PROBLEM TO WORK ON> Transcribe each record precisely; images stay out.

Collection entries:
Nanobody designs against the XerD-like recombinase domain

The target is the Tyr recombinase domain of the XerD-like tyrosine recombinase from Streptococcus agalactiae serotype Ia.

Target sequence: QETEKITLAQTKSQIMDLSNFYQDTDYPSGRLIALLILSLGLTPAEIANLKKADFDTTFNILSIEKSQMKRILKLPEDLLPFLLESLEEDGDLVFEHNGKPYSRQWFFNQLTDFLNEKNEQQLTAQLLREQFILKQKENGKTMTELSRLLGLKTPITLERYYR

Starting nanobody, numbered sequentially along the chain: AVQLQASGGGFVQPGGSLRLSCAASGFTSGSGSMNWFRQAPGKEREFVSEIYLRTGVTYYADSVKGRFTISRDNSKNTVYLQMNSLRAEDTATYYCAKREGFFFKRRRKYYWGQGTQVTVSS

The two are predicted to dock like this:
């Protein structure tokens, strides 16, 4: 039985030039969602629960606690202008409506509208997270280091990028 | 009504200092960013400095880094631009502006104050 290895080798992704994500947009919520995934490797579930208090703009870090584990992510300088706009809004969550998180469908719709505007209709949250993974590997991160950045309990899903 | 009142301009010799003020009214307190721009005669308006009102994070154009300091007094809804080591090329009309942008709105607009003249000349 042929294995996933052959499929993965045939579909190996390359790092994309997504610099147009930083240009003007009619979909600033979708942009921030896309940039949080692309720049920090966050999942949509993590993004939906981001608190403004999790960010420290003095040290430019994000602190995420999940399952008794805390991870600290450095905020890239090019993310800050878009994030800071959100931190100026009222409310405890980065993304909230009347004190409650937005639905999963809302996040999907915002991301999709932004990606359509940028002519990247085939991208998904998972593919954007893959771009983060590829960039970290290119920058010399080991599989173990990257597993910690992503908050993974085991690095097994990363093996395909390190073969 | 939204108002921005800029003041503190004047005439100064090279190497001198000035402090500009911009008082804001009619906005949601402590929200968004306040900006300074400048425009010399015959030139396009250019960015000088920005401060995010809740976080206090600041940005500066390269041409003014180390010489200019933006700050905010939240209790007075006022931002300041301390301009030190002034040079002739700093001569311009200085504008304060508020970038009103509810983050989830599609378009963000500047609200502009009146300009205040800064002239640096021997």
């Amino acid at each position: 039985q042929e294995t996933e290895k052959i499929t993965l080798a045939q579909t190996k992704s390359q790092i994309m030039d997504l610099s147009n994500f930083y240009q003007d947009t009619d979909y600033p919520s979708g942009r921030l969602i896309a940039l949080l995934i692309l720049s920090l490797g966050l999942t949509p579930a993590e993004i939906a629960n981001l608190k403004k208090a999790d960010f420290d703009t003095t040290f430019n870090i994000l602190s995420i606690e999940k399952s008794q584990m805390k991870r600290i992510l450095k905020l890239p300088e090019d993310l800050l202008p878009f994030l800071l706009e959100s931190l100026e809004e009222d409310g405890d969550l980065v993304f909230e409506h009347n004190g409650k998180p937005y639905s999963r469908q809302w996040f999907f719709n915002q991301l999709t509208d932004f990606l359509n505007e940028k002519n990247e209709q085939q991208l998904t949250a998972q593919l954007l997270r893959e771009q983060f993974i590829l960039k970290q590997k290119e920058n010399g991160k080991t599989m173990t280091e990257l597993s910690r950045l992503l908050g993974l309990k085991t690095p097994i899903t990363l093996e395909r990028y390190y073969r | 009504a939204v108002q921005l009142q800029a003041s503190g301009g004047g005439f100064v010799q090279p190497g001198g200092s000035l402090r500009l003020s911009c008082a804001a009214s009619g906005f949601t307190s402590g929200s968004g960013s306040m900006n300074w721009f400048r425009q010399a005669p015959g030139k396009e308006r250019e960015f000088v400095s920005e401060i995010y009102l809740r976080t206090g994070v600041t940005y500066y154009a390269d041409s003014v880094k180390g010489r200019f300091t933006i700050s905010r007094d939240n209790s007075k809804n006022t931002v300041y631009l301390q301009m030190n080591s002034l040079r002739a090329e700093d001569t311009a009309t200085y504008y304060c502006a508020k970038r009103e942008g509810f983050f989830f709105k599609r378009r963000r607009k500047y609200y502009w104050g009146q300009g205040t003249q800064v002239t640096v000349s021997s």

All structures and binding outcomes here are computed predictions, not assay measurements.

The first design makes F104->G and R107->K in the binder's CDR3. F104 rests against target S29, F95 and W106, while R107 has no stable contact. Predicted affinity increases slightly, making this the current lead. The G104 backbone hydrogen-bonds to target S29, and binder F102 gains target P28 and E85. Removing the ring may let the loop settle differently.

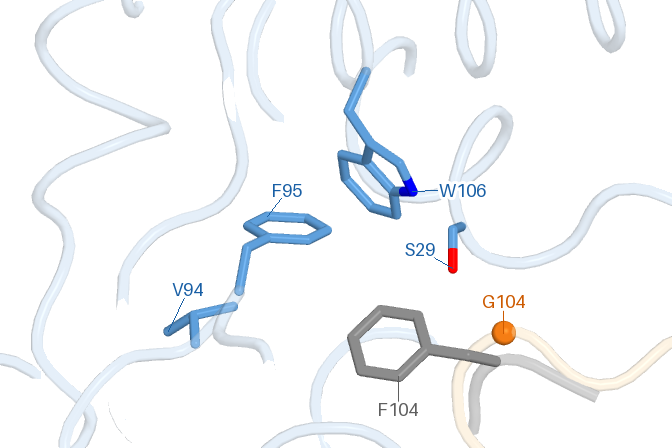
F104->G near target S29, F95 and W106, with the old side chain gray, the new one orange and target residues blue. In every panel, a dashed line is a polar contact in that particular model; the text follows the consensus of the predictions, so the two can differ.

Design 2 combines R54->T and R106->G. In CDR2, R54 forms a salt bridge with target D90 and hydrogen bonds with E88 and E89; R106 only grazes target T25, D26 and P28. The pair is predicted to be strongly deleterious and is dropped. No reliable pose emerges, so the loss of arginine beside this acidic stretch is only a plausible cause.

TASK ANSWER>
Nanobody designs against the XerD-like recombinase domain

The target is the Tyr recombinase domain of the XerD-like tyrosine recombinase from Streptococcus agalactiae serotype Ia.

Target sequence: QETEKITLAQTKSQIMDLSNFYQDTDYPSGRLIALLILSLGLTPAEIANLKKADFDTTFNILSIEKSQMKRILKLPEDLLPFLLESLEEDGDLVFEHNGKPYSRQWFFNQLTDFLNEKNEQQLTAQLLREQFILKQKENGKTMTELSRLLGLKTPITLERYYR

Starting nanobody, numbered sequentially along the chain: AVQLQASGGGFVQPGGSLRLSCAASGFTSGSGSMNWFRQAPGKEREFVSEIYLRTGVTYYADSVKGRFTISRDNSKNTVYLQMNSLRAEDTATYYCAKREGFFFKRRRKYYWGQGTQVTVSS

The two are predicted to dock like this:
């Protein structure tokens, strides 16, 4: 039985030039969602629960606690202008409506509208997270280091990028 | 009504200092960013400095880094631009502006104050 290895080798992704994500947009919520995934490797579930208090703009870090584990992510300088706009809004969550998180469908719709505007209709949250993974590997991160950045309990899903 | 009142301009010799003020009214307190721009005669308006009102994070154009300091007094809804080591090329009309942008709105607009003249000349 042929294995996933052959499929993965045939579909190996390359790092994309997504610099147009930083240009003007009619979909600033979708942009921030896309940039949080692309720049920090966050999942949509993590993004939906981001608190403004999790960010420290003095040290430019994000602190995420999940399952008794805390991870600290450095905020890239090019993310800050878009994030800071959100931190100026009222409310405890980065993304909230009347004190409650937005639905999963809302996040999907915002991301999709932004990606359509940028002519990247085939991208998904998972593919954007893959771009983060590829960039970290290119920058010399080991599989173990990257597993910690992503908050993974085991690095097994990363093996395909390190073969 | 939204108002921005800029003041503190004047005439100064090279190497001198000035402090500009911009008082804001009619906005949601402590929200968004306040900006300074400048425009010399015959030139396009250019960015000088920005401060995010809740976080206090600041940005500066390269041409003014180390010489200019933006700050905010939240209790007075006022931002300041301390301009030190002034040079002739700093001569311009200085504008304060508020970038009103509810983050989830599609378009963000500047609200502009009146300009205040800064002239640096021997």
């Amino acid at each position: 039985q042929e294995t996933e290895k052959i499929t993965l080798a045939q579909t190996k992704s390359q790092i994309m030039d997504l610099s147009n994500f930083y240009q003007d947009t009619d979909y600033p919520s979708g942009r921030l969602i896309a940039l949080l995934i692309l720049s920090l490797g966050l999942t949509p579930a993590e993004i939906a629960n981001l608190k403004k208090a999790d960010f420290d703009t003095t040290f430019n870090i994000l602190s995420i606690e999940k399952s008794q584990m805390k991870r600290i992510l450095k905020l890239p300088e090019d993310l800050l202008p878009f994030l800071l706009e959100s931190l100026e809004e009222d409310g405890d969550l980065v993304f909230e409506h009347n004190g409650k998180p937005y639905s999963r469908q809302w996040f999907f719709n915002q991301l999709t509208d932004f990606l359509n505007e940028k002519n990247e209709q085939q991208l998904t949250a998972q593919l954007l997270r893959e771009q983060f993974i590829l960039k970290q590997k290119e920058n010399g991160k080991t599989m173990t280091e990257l597993s910690r950045l992503l908050g993974l309990k085991t690095p097994i899903t990363l093996e395909r990028y390190y073969r | 009504a939204v108002q921005l009142q800029a003041s503190g301009g004047g005439f100064v010799q090279p190497g001198g200092s000035l402090r500009l003020s911009c008082a804001a009214s009619g906005f949601t307190s402590g929200s968004g960013s306040m900006n300074w721009f400048r425009q010399a005669p015959g030139k396009e308006r250019e960015f000088v400095s920005e401060i995010y009102l809740r976080t206090g994070v600041t940005y500066y154009a390269d041409s003014v880094k180390g010489r200019f300091t933006i700050s905010r007094d939240n209790s007075k809804n006022t931002v300041y631009l301390q301009m030190n080591s002034l040079r002739a090329e700093d001569t311009a009309t200085y504008y304060c502006a508020k970038r009103e942008g509810f983050f989830f709105k599609r378009r963000r607009k500047y609200y502009w104050g009146q300009g205040t003249q800064v002239t640096v000349s021997s």

All structures and binding outcomes here are computed predictions, not assay measurements.

The first design makes F104->G and R107->K in the binder's CDR3. F104 rests against target S29, F95 and W106, while R107 has no stable contact. Predicted affinity increases slightly, making this the current lead. The G104 backbone hydrogen-bonds to target S29, and binder F102 gains target P28 and E85. Removing the ring may let the loop settle differently.

F104->G near target S29, F95 and W106, with the old side chain gray, the new one orange and target residues blue. In every panel, a dashed line is a polar contact in that particular model; the text follows the consensus of the predictions, so the two can differ.

Design 2 combines R54->T and R106->G. In CDR2, R54 forms a salt bridge with target D90 and hydrogen bonds with E88 and E89; R106 only grazes target T25, D26 and P28. The pair is predicted to be strongly deleterious and is dropped. No reliable pose emerges, so the loss of arginine beside this acidic stretch is only a plausible cause.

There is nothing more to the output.